DATA TO EXAMINE Block Start

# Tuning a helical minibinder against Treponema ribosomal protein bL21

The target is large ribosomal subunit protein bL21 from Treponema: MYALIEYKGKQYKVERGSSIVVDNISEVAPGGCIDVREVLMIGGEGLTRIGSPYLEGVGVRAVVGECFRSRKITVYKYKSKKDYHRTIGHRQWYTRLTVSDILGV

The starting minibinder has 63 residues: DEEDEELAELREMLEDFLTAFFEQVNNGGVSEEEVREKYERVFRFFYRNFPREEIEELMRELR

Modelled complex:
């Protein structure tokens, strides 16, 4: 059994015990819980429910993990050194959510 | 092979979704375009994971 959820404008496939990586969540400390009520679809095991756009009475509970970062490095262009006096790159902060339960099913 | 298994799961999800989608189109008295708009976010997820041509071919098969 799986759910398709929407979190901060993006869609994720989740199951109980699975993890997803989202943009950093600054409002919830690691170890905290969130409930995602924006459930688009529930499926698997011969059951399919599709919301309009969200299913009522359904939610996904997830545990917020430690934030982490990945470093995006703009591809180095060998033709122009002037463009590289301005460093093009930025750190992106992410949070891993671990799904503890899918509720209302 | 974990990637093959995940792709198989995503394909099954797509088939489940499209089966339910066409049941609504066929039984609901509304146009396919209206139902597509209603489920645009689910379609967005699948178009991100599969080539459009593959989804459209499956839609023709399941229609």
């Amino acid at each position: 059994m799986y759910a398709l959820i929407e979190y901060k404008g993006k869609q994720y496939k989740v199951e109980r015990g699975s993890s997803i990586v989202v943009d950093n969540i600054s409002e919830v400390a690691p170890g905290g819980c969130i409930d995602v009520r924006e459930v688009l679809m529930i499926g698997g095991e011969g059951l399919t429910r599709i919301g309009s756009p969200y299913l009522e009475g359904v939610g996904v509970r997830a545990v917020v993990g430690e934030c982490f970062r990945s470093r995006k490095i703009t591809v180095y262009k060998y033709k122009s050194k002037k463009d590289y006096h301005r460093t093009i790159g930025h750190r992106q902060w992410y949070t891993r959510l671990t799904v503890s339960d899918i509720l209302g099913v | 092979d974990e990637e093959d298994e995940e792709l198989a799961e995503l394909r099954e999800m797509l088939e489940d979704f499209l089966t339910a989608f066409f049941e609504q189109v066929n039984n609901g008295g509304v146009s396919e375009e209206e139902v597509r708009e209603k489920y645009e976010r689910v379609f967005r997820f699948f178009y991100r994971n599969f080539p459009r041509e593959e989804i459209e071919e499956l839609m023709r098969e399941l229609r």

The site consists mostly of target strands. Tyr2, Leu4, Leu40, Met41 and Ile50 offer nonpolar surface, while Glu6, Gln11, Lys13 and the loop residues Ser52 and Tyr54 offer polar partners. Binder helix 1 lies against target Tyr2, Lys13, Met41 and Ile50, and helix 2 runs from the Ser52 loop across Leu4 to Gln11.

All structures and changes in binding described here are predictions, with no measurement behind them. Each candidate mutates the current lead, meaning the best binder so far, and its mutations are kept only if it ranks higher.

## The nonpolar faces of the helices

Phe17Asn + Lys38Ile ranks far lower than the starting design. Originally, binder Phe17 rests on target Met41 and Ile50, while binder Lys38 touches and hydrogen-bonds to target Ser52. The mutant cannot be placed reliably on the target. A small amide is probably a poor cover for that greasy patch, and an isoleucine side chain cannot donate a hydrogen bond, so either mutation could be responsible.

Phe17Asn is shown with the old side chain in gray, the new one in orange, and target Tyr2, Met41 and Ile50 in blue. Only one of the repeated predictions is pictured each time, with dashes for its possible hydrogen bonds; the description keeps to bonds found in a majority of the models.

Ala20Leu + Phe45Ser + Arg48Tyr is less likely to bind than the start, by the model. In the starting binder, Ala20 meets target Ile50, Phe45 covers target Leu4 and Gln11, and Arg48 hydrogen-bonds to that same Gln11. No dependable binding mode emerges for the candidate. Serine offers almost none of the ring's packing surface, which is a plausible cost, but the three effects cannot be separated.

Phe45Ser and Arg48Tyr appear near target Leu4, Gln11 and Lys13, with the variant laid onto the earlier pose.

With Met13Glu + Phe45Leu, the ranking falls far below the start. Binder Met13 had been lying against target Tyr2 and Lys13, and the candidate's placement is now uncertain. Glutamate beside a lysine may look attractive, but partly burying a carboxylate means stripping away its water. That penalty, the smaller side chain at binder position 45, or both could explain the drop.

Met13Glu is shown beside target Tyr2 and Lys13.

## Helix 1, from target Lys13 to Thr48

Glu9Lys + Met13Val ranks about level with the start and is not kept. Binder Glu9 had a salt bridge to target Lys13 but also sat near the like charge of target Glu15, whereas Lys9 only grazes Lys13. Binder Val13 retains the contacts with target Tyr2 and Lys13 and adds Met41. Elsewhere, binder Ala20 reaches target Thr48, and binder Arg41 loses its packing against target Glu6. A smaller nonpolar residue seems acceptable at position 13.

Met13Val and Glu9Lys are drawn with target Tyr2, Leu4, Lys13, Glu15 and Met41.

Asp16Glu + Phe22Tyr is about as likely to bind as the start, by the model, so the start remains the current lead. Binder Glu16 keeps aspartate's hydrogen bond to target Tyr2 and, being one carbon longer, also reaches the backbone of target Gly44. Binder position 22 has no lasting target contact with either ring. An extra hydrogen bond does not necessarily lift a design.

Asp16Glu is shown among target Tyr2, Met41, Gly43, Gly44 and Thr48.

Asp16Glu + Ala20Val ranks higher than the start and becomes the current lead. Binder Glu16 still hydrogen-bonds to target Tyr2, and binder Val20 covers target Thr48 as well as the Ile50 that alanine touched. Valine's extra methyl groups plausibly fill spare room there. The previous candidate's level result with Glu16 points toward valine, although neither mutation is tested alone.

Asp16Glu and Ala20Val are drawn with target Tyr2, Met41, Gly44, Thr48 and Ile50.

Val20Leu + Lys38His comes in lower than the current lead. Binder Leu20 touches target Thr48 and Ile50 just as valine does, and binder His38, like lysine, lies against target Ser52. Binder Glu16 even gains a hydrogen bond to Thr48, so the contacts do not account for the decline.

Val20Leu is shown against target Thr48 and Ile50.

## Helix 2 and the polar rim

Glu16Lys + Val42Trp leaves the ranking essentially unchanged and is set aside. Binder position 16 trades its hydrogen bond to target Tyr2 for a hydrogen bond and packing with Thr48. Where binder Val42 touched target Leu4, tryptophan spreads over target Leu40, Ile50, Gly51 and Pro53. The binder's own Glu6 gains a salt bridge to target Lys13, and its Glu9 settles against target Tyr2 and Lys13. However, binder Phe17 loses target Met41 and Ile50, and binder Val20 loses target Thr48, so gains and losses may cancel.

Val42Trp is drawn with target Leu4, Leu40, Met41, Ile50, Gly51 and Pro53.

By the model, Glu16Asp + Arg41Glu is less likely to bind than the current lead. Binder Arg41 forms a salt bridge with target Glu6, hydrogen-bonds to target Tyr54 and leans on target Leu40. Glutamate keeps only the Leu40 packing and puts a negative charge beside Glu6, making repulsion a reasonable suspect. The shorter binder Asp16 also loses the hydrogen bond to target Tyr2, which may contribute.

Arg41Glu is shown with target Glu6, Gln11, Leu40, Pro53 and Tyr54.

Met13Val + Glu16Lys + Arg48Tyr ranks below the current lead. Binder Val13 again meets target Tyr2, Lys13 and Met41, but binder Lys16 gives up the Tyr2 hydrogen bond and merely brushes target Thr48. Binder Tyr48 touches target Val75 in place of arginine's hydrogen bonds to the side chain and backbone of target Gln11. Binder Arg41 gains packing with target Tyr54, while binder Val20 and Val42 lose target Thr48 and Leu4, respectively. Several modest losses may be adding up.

DATA TO EXAMINE Block End

TASK PROMPT — Going back over the entries above, copy word for word every line from the one that has "Ala20Leu + Phe45Ser" on through the one that has "Phe45Ser and Arg48Tyr".

WRITTEN SOLUTION —
Ala20Leu + Phe45Ser + Arg48Tyr is less likely to bind than the start, by the model. In the starting binder, Ala20 meets target Ile50, Phe45 covers target Leu4 and Gln11, and Arg48 hydrogen-bonds to that same Gln11. No dependable binding mode emerges for the candidate. Serine offers almost none of the ring's packing surface, which is a plausible cost, but the three effects cannot be separated.

Phe45Ser and Arg48Tyr appear near target Leu4, Gln11 and Lys13, with the variant laid onto the earlier pose.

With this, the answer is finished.